Why did the parents and grandparents in our school district tithe themselves $250 to maintain our teacher/student ratios?   The FIRST DEMAND on state budgeted school funding to pay the unfunded liability for teacher pensions – not educating your children!   

Even acknowledging that teachers make only a third as much as police chiefs and cannot retire until they are 55 years old, the public liability per teacher can easily top $1 to 1.5M.   

By comparison, a private employee paying in the maximum +/-$13,500 a year in employee and employer contributions  (requiring an income exceeding $100K) and retiring at age 65, can expect to receive $335,244 in retirement benefits.

I still remember the first 401K briefing I attended at Unisys in the mid 1980s. We had a wonderful presentation from someone from corporate (should have been my first clue).  If I made the maximum allowed contribution for the next 20 years – I would have a $1M or more when I retired.   I signed up and stayed sign up for the next 20 years – until I left Gartner to found Cordi and Associates. There is no $1M dollars because there was the crash of ’87, the recession of ’93, the bubble of 2000 – you get the picture, because you, too, are living the story.
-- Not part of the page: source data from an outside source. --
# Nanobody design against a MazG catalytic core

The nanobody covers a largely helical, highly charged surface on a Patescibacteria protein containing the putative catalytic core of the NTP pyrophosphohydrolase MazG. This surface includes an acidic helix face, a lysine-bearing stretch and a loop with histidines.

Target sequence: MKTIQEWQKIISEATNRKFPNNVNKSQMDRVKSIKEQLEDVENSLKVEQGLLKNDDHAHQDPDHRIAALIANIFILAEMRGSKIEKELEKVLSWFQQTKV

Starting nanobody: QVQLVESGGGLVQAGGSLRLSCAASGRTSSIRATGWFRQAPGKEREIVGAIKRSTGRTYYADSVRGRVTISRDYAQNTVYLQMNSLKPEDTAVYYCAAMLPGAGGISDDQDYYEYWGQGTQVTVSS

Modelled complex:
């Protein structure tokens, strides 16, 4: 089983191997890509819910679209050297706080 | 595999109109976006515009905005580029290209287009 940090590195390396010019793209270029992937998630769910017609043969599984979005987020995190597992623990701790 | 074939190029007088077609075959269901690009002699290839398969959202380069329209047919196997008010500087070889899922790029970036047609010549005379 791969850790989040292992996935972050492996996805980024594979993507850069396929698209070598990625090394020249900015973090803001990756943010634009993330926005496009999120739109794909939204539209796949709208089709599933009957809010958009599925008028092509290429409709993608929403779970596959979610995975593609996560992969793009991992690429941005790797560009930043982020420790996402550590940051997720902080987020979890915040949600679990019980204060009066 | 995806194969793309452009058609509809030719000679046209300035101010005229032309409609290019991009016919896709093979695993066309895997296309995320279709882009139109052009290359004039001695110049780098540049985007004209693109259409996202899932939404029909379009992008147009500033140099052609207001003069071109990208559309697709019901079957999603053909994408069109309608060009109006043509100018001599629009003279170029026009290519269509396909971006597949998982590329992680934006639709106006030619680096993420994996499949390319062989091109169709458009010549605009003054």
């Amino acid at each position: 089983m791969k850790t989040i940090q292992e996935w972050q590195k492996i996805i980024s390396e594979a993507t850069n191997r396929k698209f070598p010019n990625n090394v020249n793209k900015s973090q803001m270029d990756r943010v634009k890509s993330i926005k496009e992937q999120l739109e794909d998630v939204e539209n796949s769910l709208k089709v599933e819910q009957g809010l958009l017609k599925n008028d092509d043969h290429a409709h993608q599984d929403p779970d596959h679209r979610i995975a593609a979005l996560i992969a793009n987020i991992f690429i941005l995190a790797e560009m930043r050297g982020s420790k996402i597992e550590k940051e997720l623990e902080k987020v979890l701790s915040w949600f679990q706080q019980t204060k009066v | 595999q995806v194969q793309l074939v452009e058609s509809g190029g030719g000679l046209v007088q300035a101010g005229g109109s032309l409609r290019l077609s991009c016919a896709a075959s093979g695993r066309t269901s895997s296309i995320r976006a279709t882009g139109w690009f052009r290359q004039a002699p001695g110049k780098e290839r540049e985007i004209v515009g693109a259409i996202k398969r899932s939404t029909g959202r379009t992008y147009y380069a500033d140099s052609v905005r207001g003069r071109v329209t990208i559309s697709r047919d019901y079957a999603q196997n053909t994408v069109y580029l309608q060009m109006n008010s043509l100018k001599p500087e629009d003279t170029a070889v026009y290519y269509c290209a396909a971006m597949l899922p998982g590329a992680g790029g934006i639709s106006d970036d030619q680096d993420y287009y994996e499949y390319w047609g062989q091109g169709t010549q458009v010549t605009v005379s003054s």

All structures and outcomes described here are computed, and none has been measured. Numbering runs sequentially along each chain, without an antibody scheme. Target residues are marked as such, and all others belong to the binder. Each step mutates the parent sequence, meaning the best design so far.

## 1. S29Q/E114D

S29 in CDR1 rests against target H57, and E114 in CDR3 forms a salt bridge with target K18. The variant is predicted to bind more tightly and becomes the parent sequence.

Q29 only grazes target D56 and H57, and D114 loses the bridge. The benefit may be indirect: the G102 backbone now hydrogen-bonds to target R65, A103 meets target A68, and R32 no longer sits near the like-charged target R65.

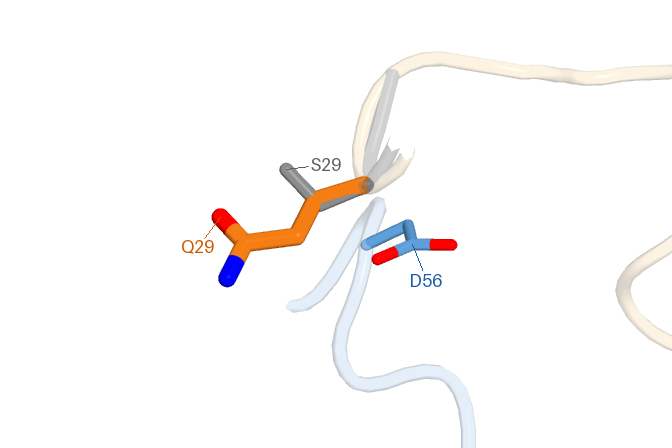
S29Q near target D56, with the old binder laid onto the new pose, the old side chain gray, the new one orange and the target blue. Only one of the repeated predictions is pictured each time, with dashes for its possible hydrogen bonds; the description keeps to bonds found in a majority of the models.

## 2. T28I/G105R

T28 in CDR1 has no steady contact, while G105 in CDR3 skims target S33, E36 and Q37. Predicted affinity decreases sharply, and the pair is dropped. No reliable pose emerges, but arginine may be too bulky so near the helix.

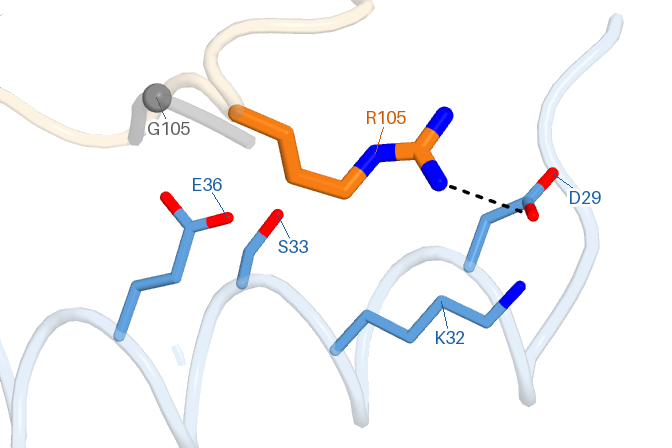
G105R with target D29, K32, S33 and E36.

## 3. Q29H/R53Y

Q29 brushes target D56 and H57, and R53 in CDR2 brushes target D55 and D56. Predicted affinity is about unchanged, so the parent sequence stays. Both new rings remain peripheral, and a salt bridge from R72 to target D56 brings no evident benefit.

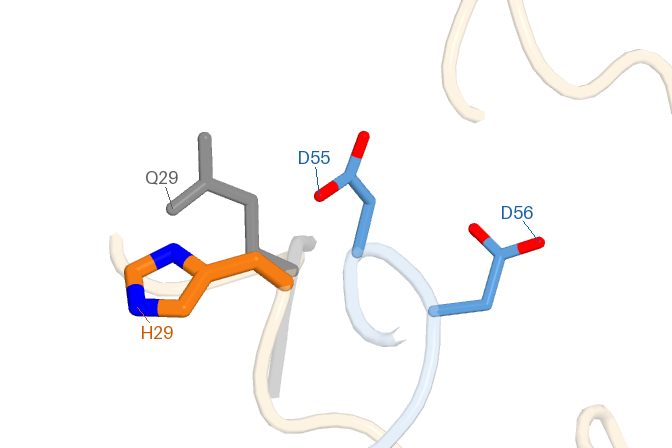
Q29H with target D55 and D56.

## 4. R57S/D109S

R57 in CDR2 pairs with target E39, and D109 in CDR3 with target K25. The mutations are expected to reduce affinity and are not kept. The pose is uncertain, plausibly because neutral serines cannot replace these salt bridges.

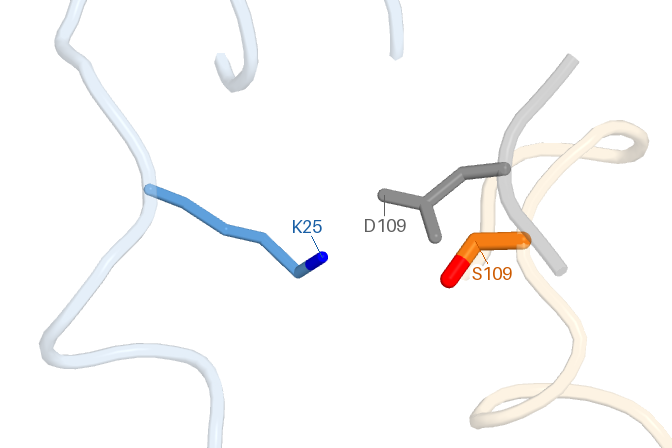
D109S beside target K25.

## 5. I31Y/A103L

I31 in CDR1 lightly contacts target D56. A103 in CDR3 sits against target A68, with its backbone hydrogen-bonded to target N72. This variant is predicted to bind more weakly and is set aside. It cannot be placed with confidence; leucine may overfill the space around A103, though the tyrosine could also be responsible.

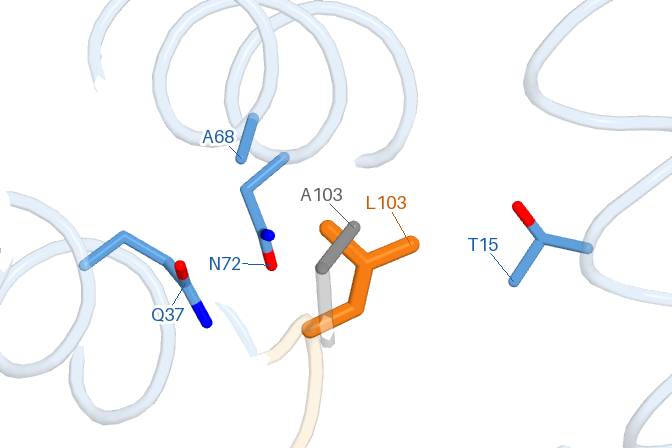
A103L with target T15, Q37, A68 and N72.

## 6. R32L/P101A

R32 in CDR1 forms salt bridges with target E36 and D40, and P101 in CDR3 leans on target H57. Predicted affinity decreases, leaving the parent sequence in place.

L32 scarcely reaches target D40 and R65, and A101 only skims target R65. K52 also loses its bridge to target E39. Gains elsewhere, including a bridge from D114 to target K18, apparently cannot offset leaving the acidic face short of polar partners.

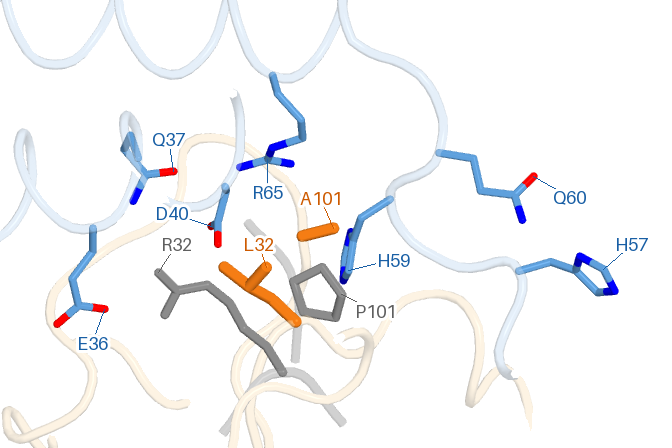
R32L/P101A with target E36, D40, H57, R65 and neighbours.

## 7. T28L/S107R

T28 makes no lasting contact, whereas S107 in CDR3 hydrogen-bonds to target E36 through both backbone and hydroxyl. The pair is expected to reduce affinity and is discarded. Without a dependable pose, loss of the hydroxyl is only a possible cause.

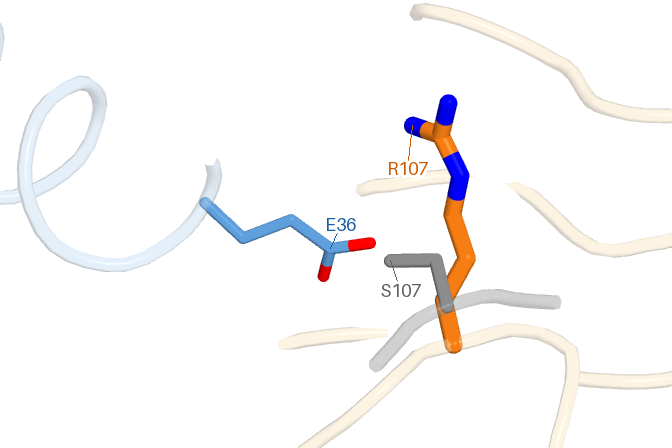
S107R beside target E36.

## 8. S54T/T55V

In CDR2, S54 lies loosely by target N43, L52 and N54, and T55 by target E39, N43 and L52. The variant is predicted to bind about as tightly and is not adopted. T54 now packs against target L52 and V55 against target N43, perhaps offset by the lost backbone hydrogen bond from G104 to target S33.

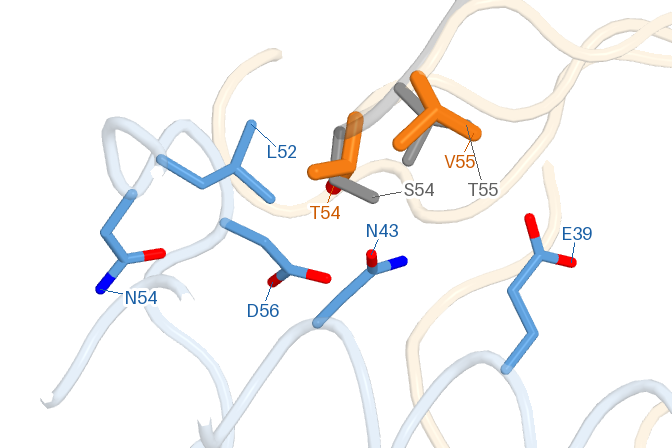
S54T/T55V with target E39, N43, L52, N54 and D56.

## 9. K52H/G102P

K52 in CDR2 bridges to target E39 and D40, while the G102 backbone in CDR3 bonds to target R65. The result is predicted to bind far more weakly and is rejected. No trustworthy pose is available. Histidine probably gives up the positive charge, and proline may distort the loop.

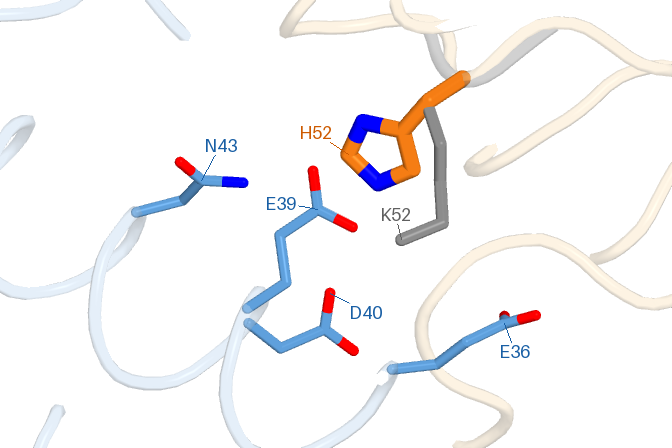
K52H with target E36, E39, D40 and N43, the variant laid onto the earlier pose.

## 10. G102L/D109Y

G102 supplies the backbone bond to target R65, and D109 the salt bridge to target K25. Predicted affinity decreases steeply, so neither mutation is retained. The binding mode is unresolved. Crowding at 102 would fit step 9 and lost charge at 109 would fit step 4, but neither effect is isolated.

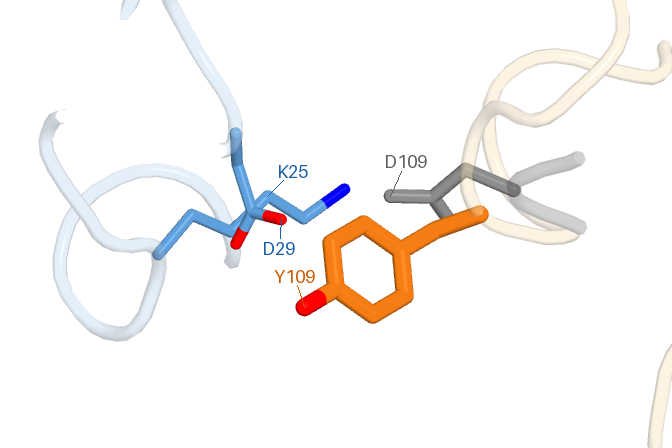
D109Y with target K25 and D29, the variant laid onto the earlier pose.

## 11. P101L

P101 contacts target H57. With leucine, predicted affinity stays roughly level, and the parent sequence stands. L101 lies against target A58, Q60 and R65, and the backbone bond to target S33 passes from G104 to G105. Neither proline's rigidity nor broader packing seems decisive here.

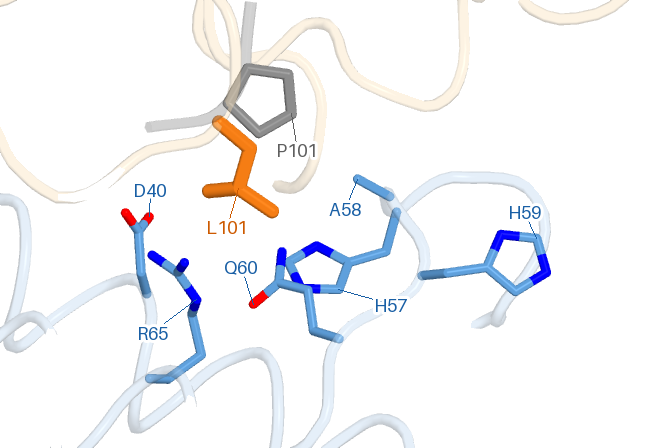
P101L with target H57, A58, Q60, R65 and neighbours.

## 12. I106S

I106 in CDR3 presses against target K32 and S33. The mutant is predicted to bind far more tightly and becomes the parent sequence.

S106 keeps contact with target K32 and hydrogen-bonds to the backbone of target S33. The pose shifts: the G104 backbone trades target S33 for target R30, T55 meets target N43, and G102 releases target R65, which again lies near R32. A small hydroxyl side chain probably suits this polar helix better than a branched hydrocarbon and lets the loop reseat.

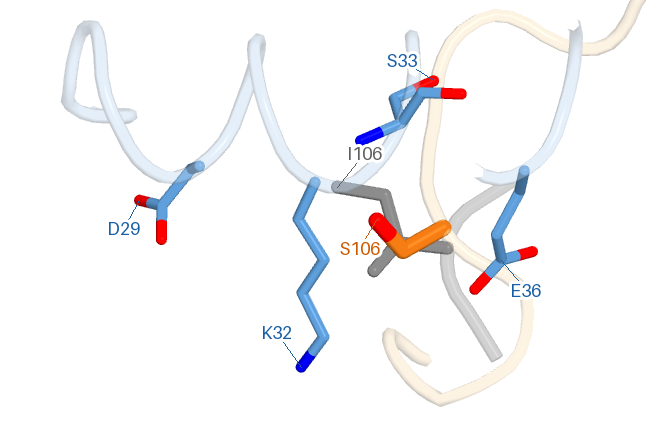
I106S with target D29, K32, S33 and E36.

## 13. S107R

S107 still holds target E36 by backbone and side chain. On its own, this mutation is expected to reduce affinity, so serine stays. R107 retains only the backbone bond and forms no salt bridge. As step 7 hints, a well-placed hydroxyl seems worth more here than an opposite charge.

I don’t begrudge a good pension to anyone.  But, we must begin to ask ourselves how much money should we borrow from China and United Arab Emirates to fund pensions for some while arguing that we cannot afford Social Security for many?

We need to finally face the fact that the current economy is not a short-term anomaly but, rather, a long term reality.  We need a 10 Year Fiscal Sanity Plan that reflects this new reality for both Public and Private Sector employees and their retirement planning.

Raising taxes on tax payers making over $250K may be the only way we can insure that public employees help pay their own pensions!